[Start of Attachment]

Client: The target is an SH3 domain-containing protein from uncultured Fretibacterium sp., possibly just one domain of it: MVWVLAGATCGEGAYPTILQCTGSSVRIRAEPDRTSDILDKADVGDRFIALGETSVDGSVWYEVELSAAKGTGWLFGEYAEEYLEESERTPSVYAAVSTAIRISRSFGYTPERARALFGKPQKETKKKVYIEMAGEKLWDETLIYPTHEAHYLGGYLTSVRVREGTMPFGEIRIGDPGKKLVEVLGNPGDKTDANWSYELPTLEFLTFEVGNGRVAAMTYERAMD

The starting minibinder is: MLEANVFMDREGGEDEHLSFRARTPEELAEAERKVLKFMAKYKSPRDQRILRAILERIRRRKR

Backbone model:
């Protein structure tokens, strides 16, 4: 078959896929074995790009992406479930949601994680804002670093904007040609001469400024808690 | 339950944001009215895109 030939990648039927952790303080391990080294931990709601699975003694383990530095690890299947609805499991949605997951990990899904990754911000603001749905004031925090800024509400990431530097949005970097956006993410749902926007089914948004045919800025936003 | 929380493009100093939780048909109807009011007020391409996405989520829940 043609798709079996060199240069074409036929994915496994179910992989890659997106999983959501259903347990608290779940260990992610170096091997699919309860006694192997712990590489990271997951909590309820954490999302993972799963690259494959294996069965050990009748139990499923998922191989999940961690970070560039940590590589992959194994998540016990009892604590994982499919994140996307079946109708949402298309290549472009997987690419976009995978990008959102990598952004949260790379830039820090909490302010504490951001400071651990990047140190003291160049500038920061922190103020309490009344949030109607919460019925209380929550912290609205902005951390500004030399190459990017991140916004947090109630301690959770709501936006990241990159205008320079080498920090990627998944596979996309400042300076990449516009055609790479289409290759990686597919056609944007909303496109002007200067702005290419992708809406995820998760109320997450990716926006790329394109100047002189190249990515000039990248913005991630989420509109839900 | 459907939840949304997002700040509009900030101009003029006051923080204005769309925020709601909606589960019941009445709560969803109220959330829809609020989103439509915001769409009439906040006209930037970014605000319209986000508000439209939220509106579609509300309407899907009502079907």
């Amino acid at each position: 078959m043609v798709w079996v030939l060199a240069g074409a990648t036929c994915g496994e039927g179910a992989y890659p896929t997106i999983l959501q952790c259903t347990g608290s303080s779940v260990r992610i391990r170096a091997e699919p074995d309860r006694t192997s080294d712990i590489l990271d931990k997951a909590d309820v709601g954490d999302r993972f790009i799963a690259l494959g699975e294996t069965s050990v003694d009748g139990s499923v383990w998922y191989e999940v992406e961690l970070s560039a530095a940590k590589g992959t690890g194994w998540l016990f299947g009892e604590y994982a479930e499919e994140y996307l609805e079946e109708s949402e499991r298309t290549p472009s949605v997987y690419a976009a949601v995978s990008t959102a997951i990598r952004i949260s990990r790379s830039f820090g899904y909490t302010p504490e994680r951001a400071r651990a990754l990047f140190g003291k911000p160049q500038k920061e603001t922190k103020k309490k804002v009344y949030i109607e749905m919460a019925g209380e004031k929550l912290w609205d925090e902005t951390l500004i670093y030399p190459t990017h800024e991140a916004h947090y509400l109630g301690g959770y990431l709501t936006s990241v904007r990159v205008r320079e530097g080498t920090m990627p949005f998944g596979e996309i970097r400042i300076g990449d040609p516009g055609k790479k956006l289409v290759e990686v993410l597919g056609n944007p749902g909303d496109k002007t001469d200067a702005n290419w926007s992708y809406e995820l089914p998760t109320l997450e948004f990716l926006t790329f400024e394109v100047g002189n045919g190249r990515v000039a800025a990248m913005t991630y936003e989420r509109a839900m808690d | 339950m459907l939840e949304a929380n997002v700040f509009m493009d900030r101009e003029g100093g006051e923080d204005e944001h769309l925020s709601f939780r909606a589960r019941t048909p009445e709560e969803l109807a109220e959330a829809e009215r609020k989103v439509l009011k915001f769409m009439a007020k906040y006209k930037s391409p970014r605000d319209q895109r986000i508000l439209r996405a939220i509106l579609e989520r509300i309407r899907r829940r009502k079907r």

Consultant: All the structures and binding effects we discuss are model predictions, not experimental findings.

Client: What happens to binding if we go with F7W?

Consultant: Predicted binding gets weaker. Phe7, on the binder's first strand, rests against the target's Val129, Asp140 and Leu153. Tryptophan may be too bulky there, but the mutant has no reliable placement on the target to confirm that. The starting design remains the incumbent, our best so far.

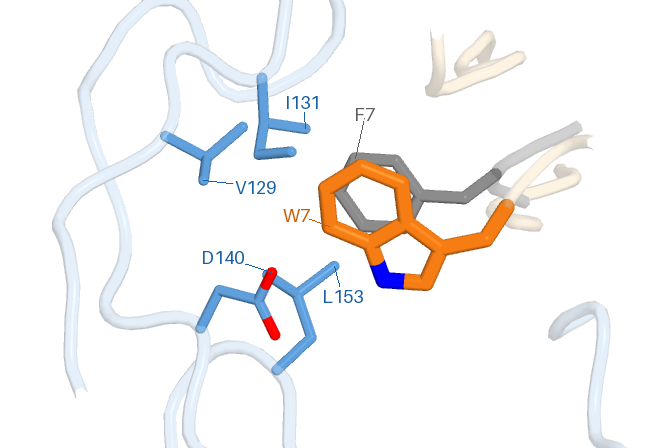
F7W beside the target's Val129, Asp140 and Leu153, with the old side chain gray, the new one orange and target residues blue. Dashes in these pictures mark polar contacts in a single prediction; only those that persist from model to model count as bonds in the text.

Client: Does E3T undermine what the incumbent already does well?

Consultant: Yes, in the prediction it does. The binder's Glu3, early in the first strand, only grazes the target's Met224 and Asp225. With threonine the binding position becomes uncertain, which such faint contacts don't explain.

[End of Attachment]

▶ _TO DO_:
Your answer should consist of copies of the lines above that include the string "starting".

▶ _WRITTEN ANSWER_:
The starting minibinder is: MLEANVFMDREGGEDEHLSFRARTPEELAEAERKVLKFMAKYKSPRDQRILRAILERIRRRKR
Consultant: Predicted binding gets weaker. Phe7, on the binder's first strand, rests against the target's Val129, Asp140 and Leu153. Tryptophan may be too bulky there, but the mutant has no reliable placement on the target to confirm that. The starting design remains the incumbent, our best so far.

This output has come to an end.